Assigned task >>
Copy every line in the records below that contains the word "pose".
========================================
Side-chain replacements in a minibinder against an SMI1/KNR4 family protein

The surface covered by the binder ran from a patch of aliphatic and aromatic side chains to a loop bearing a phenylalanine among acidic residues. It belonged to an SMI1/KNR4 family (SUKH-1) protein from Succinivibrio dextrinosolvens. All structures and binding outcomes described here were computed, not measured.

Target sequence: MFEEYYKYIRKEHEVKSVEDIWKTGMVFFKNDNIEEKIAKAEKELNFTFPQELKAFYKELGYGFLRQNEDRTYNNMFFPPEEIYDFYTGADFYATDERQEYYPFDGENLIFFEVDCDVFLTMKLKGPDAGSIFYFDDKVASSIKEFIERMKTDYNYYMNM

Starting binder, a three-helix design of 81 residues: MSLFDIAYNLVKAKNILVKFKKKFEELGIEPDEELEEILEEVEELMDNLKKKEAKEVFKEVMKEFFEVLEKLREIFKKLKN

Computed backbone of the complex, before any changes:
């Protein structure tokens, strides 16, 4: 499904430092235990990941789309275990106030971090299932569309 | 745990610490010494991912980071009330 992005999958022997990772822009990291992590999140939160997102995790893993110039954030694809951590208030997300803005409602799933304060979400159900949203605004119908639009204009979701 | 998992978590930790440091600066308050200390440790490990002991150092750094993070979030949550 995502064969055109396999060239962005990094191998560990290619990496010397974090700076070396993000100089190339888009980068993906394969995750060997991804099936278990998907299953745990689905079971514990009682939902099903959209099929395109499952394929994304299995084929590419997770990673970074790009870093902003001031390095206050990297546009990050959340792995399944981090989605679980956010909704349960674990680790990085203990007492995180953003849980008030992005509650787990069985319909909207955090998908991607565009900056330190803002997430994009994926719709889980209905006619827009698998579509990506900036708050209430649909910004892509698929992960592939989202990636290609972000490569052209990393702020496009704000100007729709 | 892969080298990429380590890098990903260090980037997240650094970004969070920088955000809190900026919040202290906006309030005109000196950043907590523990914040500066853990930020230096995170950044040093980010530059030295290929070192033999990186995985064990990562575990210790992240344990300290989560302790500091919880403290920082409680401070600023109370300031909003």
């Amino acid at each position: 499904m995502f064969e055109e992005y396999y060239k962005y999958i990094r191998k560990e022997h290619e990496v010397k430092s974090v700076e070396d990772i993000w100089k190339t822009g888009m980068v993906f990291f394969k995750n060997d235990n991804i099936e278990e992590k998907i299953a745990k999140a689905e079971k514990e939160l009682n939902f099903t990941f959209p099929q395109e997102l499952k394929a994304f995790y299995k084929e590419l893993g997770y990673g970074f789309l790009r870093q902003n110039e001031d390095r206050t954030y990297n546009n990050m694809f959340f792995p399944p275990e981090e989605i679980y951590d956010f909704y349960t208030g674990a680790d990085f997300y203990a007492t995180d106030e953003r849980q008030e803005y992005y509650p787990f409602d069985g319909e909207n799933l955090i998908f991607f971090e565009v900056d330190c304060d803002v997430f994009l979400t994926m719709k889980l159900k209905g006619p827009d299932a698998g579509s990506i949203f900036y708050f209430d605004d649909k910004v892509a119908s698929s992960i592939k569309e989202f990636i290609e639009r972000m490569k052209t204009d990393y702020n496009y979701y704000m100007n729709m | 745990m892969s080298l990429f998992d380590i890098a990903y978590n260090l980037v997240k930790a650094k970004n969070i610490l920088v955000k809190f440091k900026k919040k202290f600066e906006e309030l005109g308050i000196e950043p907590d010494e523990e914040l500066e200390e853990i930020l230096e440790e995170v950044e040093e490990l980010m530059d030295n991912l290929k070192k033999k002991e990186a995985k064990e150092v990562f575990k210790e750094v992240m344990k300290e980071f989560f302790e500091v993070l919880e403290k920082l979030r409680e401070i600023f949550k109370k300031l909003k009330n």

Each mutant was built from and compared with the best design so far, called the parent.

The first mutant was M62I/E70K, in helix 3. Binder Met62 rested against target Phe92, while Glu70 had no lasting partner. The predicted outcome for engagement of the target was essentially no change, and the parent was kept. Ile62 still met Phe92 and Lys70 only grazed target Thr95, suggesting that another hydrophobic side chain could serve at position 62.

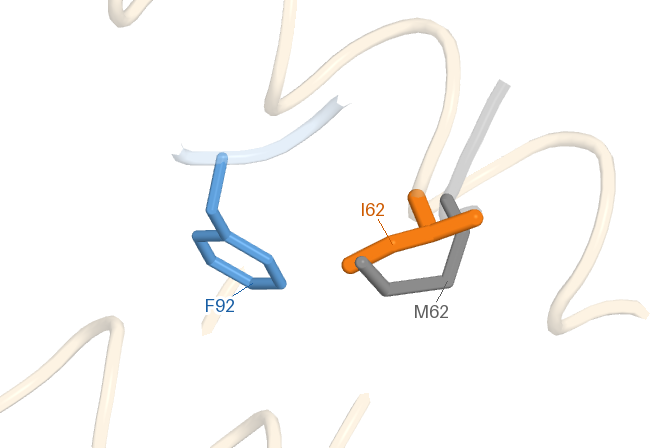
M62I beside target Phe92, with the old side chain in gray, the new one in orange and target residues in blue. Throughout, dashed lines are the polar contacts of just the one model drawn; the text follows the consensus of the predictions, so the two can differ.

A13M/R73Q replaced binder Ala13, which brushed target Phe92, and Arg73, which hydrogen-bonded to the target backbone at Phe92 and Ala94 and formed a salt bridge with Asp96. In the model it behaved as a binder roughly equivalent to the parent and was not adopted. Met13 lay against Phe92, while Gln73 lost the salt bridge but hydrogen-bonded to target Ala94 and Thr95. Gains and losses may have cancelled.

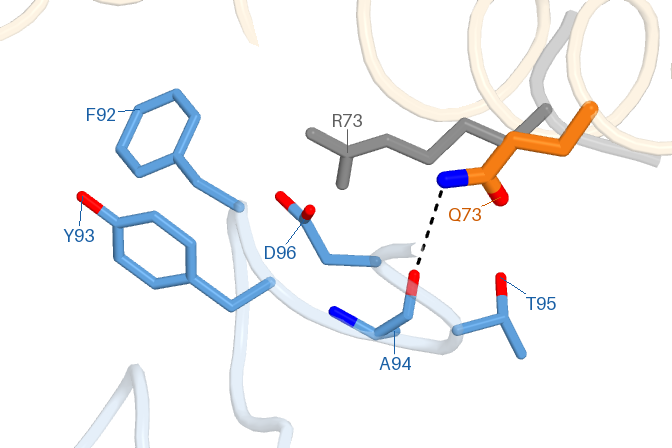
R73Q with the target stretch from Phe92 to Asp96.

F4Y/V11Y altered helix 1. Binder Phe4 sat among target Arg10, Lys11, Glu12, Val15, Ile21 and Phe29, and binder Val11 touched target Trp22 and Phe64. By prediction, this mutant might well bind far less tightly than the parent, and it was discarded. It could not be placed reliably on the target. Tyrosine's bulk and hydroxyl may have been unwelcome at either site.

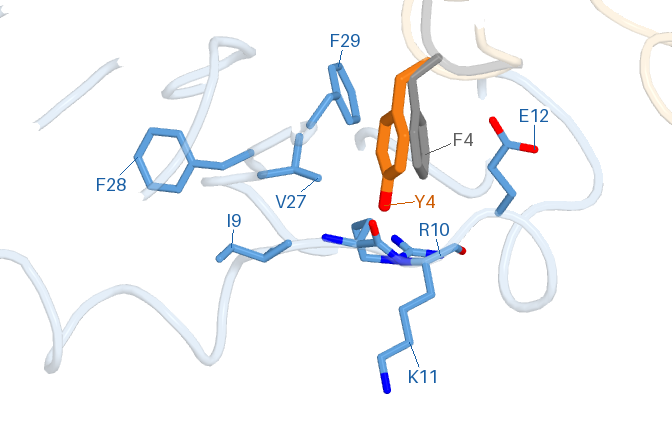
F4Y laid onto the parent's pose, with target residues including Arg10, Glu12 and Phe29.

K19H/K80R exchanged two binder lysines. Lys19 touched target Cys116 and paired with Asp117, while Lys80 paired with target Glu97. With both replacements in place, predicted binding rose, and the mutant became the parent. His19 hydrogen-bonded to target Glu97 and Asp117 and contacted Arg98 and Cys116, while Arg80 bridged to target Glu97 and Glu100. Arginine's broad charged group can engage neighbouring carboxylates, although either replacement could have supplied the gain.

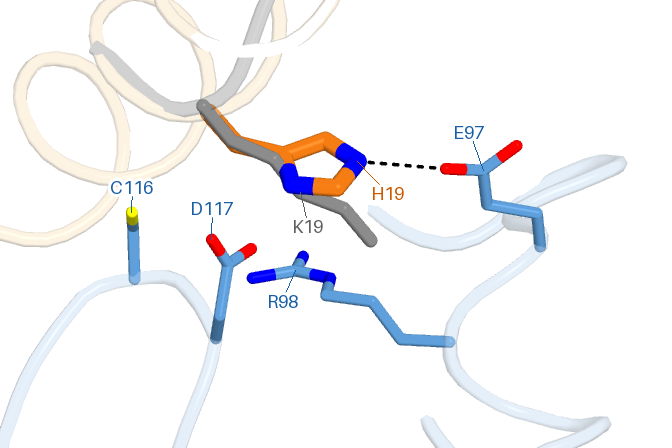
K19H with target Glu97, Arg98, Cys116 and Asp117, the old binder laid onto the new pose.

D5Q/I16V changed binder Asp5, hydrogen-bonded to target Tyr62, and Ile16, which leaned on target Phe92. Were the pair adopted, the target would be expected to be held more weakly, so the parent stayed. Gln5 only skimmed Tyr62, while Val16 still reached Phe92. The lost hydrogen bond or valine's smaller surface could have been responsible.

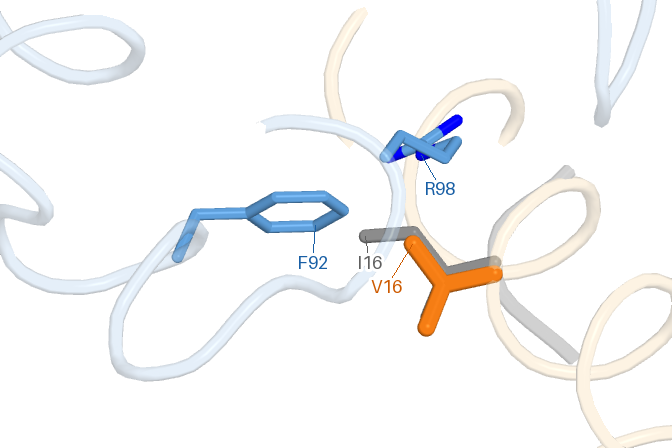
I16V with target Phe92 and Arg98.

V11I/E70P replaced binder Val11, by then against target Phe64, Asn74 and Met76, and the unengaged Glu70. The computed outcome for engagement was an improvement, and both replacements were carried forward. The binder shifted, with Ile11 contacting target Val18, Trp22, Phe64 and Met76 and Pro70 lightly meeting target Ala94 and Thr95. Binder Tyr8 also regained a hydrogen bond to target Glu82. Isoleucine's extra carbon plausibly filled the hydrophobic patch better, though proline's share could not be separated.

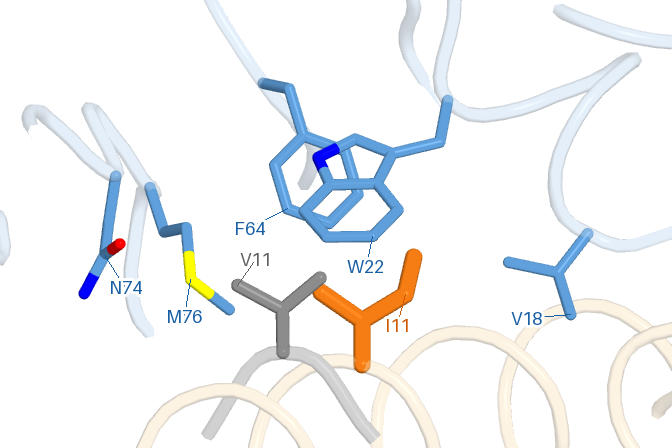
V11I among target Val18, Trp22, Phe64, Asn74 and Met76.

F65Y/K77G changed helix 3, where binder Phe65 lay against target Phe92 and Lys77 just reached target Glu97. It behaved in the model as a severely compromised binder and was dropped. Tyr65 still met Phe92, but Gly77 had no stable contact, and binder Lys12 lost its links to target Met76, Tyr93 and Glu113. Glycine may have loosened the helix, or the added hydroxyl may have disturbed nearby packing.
========================================
Exercise response >>
F4Y laid onto the parent's pose, with target residues including Arg10, Glu12 and Phe29.
K19H with target Glu97, Arg98, Cys116 and Asp117, the old binder laid onto the new pose.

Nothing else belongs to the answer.